Tom Ward

Un-premultiplied textures on Metal

Recently in my spare time I’ve been dabbling with Apple’s not-so-new OpenGL replacement, Metal, which has frankly been an absolute joy. It’s a very neat and tidy API, a lot simpler to understand than the monstrosity that is OpenGL and gives a lot more fine-grained control over command dispatch, sharing buffers and threaded dispatch (yey!)

For all its bells and whistles, there was one thing that I found really annoying. It’s quite a common thing to want to use a texture for applying various effects in OpenGL, using the R, G, B and A values the image’s pixels to store arbitrary data in. A good example is when doing bump mapping, where you might want to store the bump amount in the diffuse texture’s alpha.

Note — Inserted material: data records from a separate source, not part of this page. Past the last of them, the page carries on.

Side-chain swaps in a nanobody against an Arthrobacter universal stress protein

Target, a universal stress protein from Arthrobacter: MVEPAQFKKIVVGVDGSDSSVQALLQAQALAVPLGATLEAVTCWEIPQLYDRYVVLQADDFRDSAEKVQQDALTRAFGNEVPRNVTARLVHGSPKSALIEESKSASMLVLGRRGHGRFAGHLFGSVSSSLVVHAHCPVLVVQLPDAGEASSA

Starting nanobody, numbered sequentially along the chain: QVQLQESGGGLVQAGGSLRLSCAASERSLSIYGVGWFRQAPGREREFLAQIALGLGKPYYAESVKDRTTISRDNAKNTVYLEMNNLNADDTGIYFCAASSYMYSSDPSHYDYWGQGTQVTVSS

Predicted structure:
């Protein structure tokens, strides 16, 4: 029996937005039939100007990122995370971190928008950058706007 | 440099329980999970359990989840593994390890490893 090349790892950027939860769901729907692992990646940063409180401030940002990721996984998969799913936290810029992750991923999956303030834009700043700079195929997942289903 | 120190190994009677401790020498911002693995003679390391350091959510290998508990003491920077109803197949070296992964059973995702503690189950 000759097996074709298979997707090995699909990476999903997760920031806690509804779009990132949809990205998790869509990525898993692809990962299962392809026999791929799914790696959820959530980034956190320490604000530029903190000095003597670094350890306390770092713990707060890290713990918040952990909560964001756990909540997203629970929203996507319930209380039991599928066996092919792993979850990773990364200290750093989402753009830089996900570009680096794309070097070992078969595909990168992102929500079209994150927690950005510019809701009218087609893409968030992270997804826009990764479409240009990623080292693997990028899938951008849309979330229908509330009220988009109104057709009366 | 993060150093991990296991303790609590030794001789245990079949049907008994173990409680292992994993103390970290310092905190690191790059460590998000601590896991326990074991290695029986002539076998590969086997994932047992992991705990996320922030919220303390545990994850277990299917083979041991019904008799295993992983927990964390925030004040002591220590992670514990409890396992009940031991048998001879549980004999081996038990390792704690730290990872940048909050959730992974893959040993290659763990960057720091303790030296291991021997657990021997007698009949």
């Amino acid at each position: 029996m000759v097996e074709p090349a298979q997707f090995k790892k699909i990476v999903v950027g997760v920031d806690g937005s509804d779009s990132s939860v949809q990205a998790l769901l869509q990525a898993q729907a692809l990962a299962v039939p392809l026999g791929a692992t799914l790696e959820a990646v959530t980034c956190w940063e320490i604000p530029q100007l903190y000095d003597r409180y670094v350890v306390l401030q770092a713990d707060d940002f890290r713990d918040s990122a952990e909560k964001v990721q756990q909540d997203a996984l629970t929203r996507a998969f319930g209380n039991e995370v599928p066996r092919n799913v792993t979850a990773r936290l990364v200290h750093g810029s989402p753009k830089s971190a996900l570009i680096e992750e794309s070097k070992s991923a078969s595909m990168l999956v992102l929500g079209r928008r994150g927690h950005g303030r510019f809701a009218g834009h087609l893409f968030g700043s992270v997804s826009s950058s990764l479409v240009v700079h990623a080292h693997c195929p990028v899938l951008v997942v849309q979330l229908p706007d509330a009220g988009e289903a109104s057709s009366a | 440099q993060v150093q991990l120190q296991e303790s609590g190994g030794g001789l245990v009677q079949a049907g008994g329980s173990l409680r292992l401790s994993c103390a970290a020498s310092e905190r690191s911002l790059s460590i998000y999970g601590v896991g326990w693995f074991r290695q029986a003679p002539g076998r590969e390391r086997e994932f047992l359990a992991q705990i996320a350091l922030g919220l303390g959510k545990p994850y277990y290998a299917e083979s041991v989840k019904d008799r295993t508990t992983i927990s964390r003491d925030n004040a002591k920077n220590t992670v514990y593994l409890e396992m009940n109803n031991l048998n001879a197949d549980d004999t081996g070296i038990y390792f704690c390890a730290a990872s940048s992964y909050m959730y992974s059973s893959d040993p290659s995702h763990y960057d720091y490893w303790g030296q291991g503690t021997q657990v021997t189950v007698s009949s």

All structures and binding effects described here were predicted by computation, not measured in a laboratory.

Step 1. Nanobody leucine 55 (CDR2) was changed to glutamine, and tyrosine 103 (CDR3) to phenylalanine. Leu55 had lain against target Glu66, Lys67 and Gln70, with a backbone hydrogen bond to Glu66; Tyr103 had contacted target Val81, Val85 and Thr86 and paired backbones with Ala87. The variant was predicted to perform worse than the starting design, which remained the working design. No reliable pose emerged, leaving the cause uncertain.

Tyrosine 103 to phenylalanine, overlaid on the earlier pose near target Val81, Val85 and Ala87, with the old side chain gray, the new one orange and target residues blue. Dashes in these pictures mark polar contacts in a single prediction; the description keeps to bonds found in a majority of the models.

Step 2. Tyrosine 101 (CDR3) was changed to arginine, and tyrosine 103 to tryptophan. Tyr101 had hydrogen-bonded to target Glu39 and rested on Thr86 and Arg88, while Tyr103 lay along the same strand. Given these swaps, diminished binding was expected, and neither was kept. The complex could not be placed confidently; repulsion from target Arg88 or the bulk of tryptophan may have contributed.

However, on iOS it doesn’t seem to be possible to do this. The problem is that when you load a PNG image on iOS, by default it seems to automatically pre-multiply the image by the alpha channel. This means that when you load the UIImage, iOS automatically multiplies the R, G and B by the pixel’s alpha amount, which means you lose the color values for anywhere there’s a zero alpha.

Loading the UIImage

For this example, I’ve created my own 8-bit PNG that has the following:

RGB Alpha

To load a UIImage into a Metal texture, the only way to currently do this is to use the CGImage API to get access to the raw pixel data. I wrote a helper function for doing just this:

+ (id<mtltexture>) createTextureFromImage:(UIImage*) image device:(id<mtldevice>) device
{
    CGImageRef imageRef = image.CGImage;

    size_t width = CGImageGetWidth(imageRef);
    size_t height = CGImageGetHeight(imageRef);
    size_t bitsPerComponent = CGImageGetBitsPerComponent(imageRef);
    size_t bitsPerPixel = CGImageGetBitsPerPixel(imageRef);

    CGColorSpaceRef colorSpace = CGImageGetColorSpace(imageRef);
    CGImageAlphaInfo alphaInfo = CGImageGetAlphaInfo(imageRef);

    CGBitmapInfo bitmapInfo = kCGBitmapByteOrderDefault | alphaInfo;

    CGContextRef context = CGBitmapContextCreate( NULL, width, height, bitsPerComponent, (bitsPerPixel / 8) * width, colorSpace, bitmapInfo);
    if( !context )
    {
        NSLog(@"Failed to load image, probably an unsupported texture type");
        return nil;
    }

    CGContextDrawImage( context, CGRectMake( 0, 0, width, height ), image.CGImage );

    MTLPixelFormat format = MTLPixelFormatRGBA8Unorm;
    if( bitsPerComponent == 16 )
    format = MTLPixelFormatRGBA16Unorm;
    else if( bitsPerComponent == 32 )
    format = MTLPixelFormatRGBA32Float;

    MTLTextureDescriptor *texDesc = [MTLTextureDescriptor texture2DDescriptorWithPixelFormat:format
        width:width
        height:height
        mipmapped:YES];
    id <mtltexture>texture = [device newTextureWithDescriptor:texDesc];

    [texture replaceRegion:MTLRegionMake2D(0, 0, width, height)
    mipmapLevel:0
    withBytes:CGBitmapContextGetData(context)
    bytesPerRow:4 * width];

    return texture;
}

This loads the texture into memory using the image settings. The problem is that rather than creating the RGB values like they are above, I instead get the following when rendering it in Metal:

Rendered texture

As you can see, the image has been pre-multiplied with the alpha, which is kinda to be expected, because we used the image’s CGAlphaInfo to determine how to read the pixel into memory. In the header, there’s a promising option called kCGImageAlphaLast, which looks to be exactly what we want! However, using this causes the image to fail to load with the following error:

“CGBitmapContextCreate: unsupported parameter combination: 8 integer bits/component; 32 bits/pixel; 3-component color space; kCGImageAlphaLast; 2048 bytes/row.”

Workarounds

There are a couple of ways that you can work around this. The first is to not use the CGImage API to load the pixel data, but instead use libpng directly. This works (and has the added bonus of 16-bit PNG support) but is a real pain to implement for the most part.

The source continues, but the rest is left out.